A series of journal bearing tests were conducted to acquire more detailed information on the behavior of individual pads in a tilting pad journal bearing and how the individual behavior may affect the performance and dynamic characteristics of the bearing. Load cells, proximity probes, and an array of capacitance and temperature probes were installed to measure pad motion, oil films, and hydrodynamic film forces of the individual pads. The test program was initiated to study differences in journal bearing designs, such as evacuated vs. flooded operation.

Unique information regarding the oil films and hydrodynamic forces were acquired during the course of the tests. Two results are particularly interesting. First, the oil films tend to cavitate at the axial edges in the case of insufficient flow rather than starve the leading edge (a typical assumption in direct lube bearing code development). Second is a tendency for an increase in temperature towards the axial edge rather than the centerline of the pad surface.

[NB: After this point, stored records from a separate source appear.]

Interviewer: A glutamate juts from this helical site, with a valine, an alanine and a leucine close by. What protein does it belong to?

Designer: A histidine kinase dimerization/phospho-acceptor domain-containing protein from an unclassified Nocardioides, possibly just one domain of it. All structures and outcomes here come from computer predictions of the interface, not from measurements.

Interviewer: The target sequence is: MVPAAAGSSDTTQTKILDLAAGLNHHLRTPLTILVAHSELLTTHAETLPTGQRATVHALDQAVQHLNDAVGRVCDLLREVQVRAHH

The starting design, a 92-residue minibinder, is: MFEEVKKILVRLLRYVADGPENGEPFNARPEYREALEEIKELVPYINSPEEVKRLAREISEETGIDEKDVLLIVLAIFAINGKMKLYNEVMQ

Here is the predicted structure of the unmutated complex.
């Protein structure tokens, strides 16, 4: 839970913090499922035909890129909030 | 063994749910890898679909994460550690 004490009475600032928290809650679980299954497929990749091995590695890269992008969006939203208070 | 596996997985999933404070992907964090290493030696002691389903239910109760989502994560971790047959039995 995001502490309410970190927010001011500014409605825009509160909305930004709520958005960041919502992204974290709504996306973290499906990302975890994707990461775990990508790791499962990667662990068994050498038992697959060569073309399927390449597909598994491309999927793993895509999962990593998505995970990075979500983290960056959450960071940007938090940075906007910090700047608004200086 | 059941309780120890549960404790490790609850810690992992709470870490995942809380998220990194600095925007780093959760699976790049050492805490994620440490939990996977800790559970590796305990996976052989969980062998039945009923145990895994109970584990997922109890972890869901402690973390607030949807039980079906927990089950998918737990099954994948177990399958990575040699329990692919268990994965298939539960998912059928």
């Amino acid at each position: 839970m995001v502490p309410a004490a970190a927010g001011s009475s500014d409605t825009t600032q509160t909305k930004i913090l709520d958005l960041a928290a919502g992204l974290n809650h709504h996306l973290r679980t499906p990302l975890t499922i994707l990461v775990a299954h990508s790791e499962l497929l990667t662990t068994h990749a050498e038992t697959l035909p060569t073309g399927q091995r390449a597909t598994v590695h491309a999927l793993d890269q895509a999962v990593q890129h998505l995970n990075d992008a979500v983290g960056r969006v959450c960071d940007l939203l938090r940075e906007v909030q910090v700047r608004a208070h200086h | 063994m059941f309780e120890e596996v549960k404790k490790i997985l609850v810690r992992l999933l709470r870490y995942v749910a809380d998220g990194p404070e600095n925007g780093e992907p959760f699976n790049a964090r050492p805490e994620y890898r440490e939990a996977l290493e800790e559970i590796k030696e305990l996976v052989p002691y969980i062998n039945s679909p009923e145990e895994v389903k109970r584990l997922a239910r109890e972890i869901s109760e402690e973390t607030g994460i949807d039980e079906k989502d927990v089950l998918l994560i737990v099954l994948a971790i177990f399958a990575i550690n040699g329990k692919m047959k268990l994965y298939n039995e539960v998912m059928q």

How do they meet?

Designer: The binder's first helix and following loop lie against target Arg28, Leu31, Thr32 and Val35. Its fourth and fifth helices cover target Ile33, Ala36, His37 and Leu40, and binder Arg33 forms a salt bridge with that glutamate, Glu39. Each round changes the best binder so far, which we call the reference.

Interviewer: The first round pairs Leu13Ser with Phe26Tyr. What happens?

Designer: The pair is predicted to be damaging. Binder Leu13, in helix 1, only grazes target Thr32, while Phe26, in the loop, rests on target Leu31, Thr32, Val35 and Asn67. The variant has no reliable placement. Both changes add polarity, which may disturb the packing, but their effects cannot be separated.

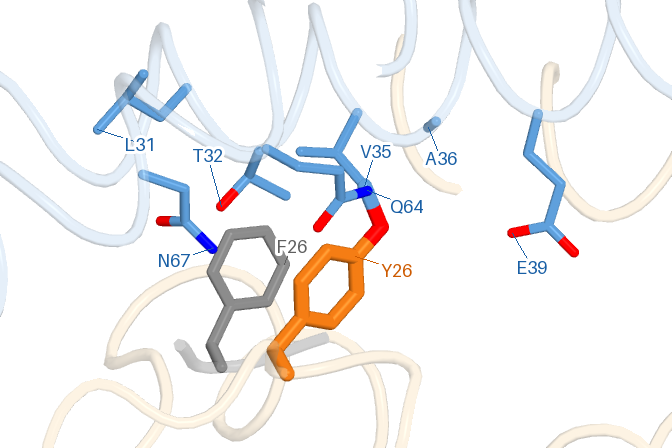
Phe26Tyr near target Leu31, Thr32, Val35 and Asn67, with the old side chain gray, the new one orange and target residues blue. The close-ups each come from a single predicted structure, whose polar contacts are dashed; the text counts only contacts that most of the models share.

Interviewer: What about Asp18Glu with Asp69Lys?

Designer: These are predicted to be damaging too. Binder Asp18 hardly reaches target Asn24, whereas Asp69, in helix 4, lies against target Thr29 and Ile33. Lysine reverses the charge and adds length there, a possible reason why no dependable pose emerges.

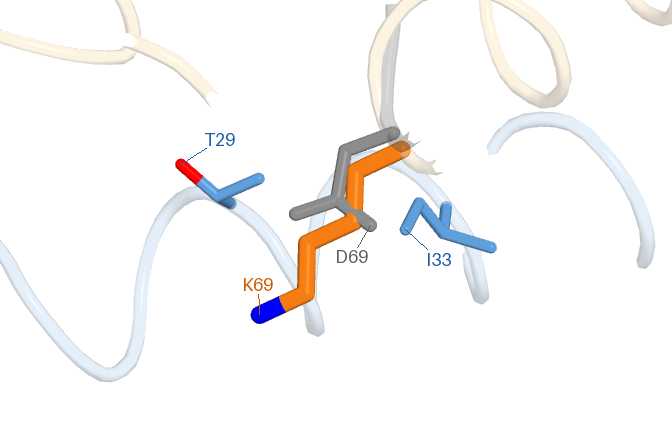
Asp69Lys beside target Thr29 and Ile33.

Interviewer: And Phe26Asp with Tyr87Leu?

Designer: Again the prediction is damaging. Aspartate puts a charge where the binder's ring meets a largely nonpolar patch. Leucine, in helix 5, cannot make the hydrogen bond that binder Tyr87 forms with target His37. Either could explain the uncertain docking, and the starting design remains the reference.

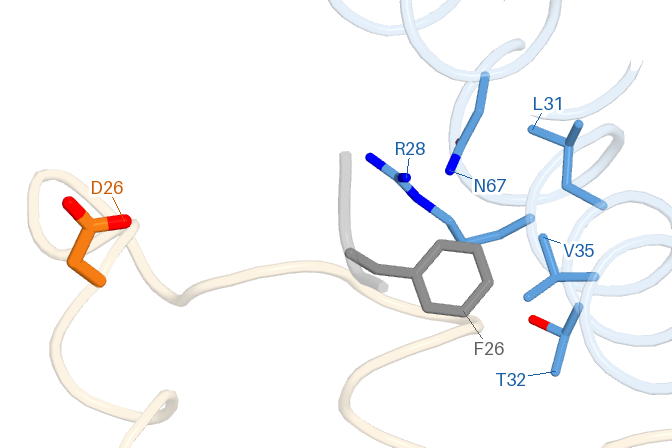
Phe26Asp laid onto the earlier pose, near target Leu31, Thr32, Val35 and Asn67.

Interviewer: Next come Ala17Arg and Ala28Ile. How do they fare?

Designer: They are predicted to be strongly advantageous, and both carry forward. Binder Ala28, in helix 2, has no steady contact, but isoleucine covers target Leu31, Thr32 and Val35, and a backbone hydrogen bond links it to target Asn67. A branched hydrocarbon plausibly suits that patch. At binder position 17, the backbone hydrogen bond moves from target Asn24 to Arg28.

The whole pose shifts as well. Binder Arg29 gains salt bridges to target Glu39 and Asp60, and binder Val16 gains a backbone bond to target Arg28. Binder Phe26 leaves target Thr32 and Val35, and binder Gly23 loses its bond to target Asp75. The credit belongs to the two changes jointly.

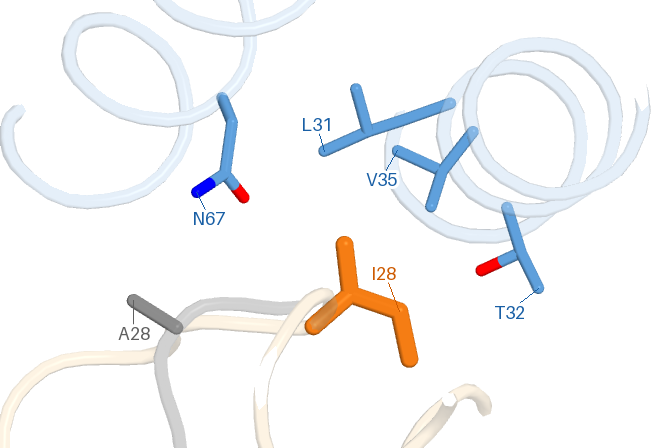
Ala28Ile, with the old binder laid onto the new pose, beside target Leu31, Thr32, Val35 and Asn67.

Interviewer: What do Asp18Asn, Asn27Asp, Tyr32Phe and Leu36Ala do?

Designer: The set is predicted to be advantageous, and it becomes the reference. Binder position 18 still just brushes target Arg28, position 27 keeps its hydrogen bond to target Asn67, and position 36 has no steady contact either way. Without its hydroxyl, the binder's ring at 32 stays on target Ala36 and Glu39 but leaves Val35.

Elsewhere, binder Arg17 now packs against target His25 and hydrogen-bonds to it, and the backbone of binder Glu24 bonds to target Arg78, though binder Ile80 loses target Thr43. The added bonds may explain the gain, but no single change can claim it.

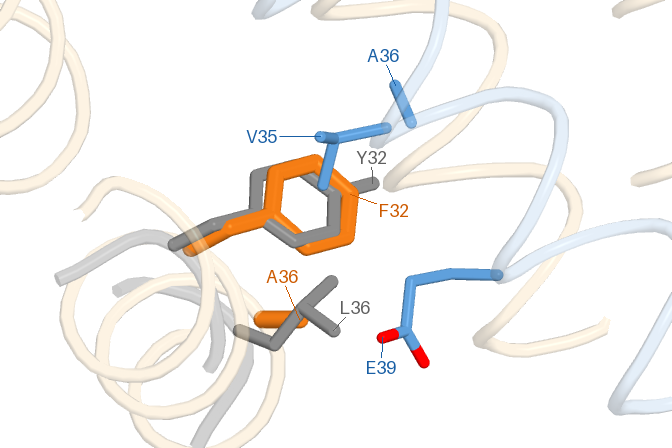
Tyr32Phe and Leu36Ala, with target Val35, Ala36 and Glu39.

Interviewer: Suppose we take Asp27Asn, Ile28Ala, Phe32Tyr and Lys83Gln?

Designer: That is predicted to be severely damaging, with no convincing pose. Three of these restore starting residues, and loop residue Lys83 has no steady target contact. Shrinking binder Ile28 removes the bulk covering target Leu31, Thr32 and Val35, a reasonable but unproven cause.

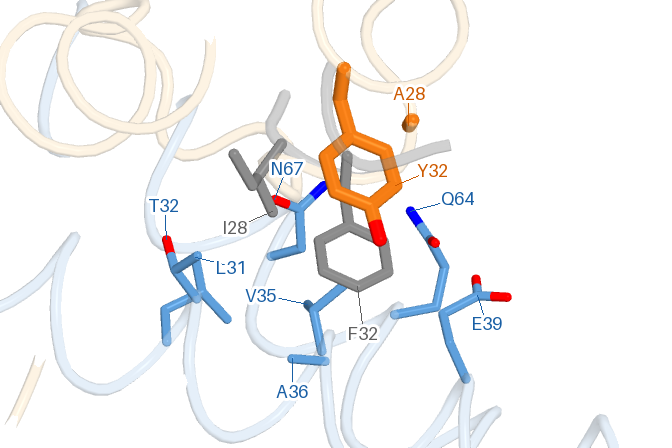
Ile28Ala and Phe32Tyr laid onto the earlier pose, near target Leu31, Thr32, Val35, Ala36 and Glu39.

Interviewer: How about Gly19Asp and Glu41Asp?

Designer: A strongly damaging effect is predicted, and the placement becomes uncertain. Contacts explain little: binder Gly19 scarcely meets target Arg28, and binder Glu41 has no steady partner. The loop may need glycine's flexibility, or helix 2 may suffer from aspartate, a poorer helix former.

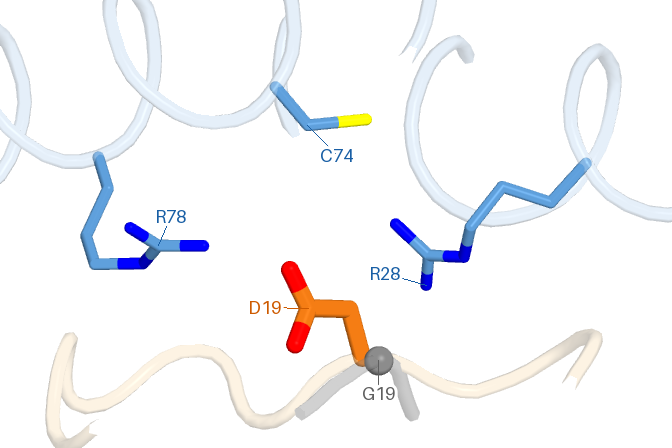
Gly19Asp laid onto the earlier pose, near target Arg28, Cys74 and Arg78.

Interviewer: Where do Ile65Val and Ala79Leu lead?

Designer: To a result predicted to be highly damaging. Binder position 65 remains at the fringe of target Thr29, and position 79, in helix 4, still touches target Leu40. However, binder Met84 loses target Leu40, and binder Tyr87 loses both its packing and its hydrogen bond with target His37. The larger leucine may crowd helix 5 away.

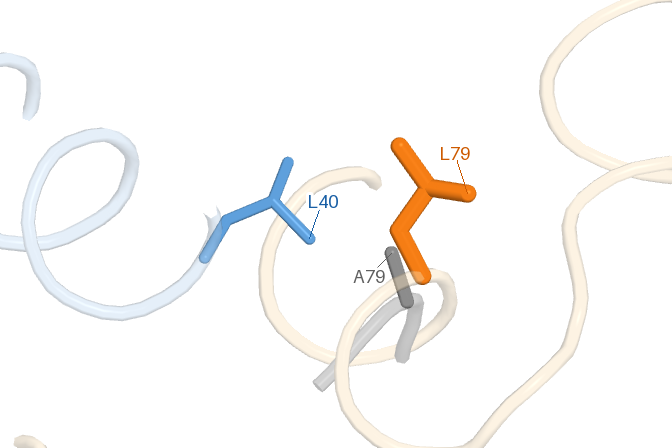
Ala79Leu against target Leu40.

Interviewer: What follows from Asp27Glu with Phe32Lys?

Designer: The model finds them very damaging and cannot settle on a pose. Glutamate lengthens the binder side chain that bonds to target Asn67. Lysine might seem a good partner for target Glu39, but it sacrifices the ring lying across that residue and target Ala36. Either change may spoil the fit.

The side cavitation and increased temperature were difficult to envision until a recently published computational fluid dynamics (CFD) analysis of an elliptical bearing predicted similar behavior. The authors decided to collaborate on applying the CFD analysis to the tilt pad experimental test results, results of which are presented in this paper. The CFD method used was a multiphase fluid-structure interaction (FSI) analysis that accounts for: thermal conduction between the pads, the journal and the lubricant; tilting of the pads and loaded position of the staff; and phase distributions of air and lubricant within the film. Deformation is ignored in this work as the load was relatively low. The analysis was conducted in ANSYS CFX.